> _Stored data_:
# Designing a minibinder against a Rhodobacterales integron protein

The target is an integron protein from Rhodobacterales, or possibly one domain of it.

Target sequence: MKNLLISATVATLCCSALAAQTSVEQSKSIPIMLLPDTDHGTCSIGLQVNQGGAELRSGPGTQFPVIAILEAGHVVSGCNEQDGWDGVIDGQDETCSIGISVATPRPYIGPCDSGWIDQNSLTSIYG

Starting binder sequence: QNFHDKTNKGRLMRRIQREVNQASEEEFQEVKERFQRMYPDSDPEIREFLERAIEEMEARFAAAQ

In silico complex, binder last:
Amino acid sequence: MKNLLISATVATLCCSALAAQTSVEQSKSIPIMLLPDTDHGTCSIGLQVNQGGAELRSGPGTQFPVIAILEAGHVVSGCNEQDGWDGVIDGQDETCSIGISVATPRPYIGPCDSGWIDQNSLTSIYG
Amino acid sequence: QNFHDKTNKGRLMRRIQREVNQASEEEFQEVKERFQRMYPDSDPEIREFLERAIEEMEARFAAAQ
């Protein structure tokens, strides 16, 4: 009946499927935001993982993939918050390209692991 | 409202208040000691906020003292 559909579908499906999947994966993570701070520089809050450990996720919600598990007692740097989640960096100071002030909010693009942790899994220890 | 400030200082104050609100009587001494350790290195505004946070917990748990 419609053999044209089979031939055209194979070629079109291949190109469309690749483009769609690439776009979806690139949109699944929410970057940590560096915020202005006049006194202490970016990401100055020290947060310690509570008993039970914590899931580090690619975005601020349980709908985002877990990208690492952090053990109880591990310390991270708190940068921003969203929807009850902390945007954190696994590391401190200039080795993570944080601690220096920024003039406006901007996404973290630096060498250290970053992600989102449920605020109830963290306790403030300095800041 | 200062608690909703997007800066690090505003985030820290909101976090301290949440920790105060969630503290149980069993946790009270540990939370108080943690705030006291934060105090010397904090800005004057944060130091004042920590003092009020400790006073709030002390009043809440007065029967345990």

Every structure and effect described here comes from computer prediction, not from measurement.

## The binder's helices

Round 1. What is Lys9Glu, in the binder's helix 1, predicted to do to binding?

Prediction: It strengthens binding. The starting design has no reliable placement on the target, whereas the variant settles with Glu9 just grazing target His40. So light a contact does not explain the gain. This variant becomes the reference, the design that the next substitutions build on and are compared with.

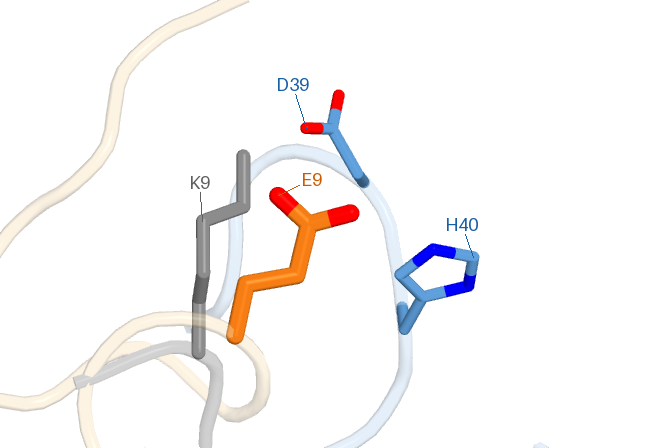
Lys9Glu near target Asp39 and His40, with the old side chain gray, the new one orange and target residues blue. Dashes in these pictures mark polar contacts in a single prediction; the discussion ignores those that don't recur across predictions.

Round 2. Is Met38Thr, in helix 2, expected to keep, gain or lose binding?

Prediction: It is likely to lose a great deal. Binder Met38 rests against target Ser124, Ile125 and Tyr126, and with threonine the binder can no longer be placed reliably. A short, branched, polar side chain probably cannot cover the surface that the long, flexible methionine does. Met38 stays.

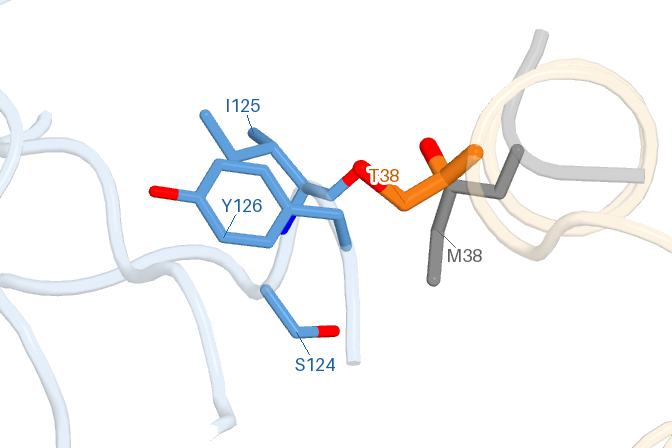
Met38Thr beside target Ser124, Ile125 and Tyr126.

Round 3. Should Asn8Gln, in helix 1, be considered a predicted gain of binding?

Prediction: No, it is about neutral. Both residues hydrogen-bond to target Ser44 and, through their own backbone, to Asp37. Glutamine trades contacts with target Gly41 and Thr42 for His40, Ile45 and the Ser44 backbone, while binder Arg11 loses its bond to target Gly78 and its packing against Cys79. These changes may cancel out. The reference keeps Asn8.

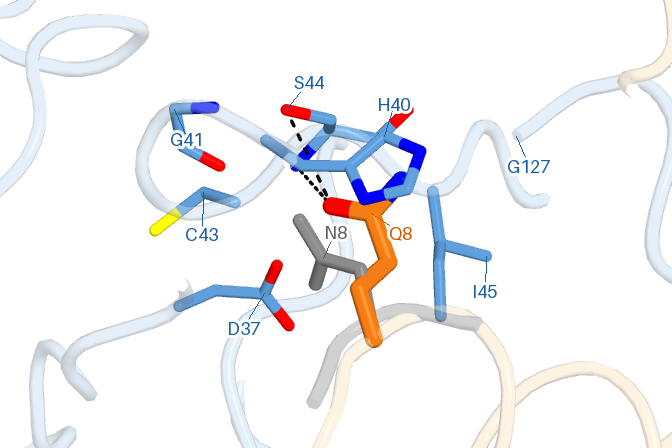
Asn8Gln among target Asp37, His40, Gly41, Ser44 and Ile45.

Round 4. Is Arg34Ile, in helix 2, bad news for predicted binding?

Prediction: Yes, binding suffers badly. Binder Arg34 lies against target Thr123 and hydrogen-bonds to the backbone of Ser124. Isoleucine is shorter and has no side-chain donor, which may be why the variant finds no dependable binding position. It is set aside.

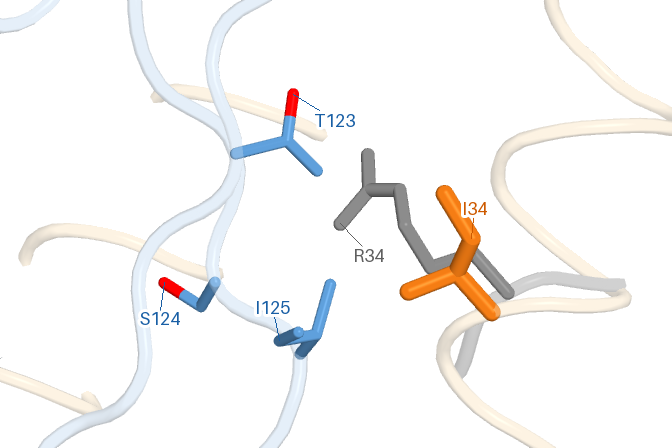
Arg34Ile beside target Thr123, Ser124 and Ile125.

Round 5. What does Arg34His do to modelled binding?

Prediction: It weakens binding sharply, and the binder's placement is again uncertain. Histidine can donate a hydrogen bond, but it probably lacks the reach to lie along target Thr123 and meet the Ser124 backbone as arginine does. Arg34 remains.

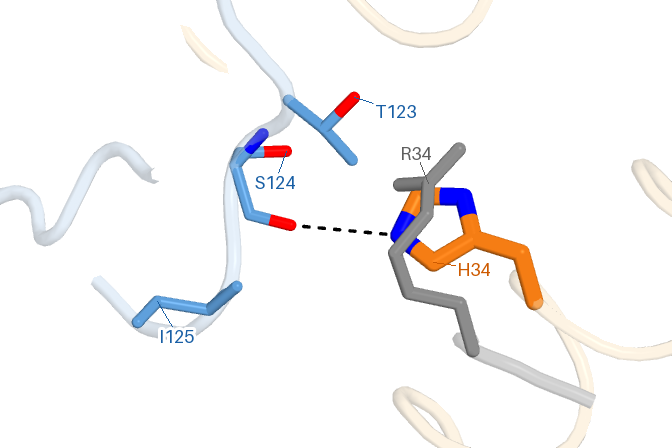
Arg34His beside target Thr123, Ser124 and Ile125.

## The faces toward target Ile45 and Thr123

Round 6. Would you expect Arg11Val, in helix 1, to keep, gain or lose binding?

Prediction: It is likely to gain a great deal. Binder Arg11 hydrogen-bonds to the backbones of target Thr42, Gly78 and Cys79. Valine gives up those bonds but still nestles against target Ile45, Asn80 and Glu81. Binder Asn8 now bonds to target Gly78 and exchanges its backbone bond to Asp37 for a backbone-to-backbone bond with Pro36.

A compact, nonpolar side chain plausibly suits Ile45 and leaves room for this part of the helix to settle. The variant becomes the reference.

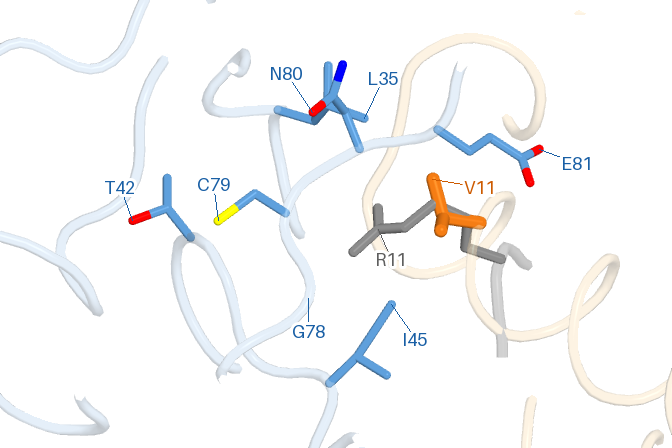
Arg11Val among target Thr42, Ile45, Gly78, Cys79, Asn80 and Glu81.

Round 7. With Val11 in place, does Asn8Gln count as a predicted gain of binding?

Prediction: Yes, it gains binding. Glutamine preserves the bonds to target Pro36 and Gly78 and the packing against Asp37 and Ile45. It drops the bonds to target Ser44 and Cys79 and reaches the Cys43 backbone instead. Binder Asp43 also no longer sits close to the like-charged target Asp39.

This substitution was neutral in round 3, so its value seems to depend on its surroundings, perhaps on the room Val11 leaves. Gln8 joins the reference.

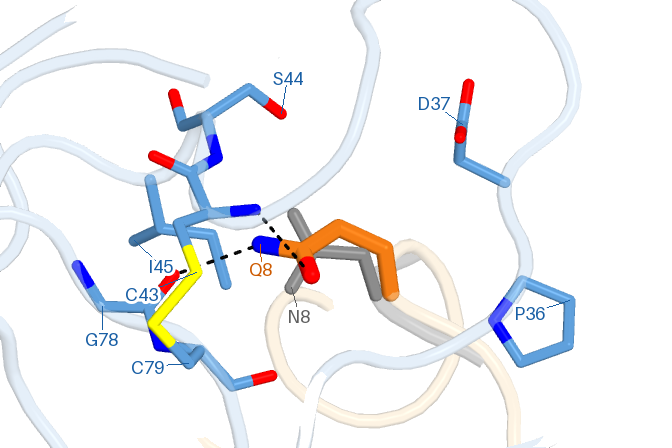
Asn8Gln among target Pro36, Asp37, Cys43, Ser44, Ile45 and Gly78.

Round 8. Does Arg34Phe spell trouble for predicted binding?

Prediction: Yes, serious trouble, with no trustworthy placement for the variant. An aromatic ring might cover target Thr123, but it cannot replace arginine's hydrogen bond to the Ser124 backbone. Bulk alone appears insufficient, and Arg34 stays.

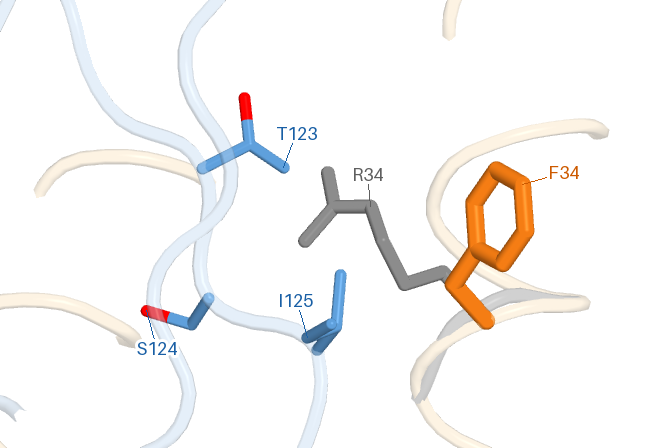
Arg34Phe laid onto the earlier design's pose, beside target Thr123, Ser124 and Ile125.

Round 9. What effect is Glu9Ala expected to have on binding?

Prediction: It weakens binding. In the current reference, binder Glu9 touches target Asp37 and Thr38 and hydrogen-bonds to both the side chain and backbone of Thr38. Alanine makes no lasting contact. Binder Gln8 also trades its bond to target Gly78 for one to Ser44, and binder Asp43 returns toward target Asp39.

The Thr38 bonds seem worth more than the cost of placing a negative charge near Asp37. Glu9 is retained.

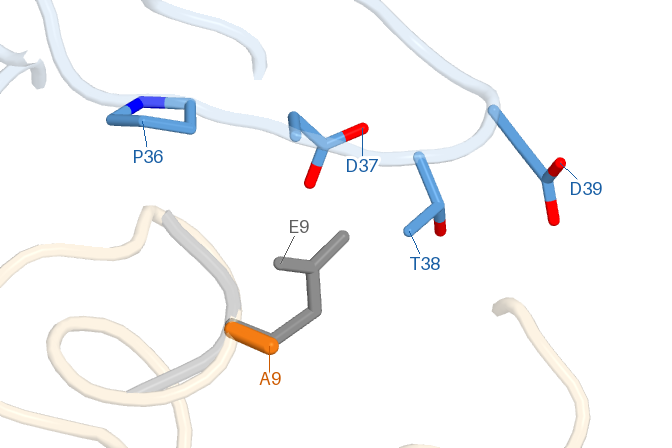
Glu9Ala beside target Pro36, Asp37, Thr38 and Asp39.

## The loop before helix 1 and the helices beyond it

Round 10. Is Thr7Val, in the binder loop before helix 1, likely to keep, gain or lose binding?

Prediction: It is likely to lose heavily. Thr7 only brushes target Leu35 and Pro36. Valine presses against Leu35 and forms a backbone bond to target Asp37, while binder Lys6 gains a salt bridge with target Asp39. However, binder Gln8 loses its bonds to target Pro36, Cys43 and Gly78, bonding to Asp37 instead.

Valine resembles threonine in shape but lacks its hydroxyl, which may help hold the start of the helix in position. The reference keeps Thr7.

> _Exercise objective_: Of all the entries above, output exactly the lines between the one holding "Glu9Ala beside target" and the one holding "Round 10. Is", inclusive.

> _Answer section_:
Glu9Ala beside target Pro36, Asp37, Thr38 and Asp39.

## The loop before helix 1 and the helices beyond it

Round 10. Is Thr7Val, in the binder loop before helix 1, likely to keep, gain or lose binding?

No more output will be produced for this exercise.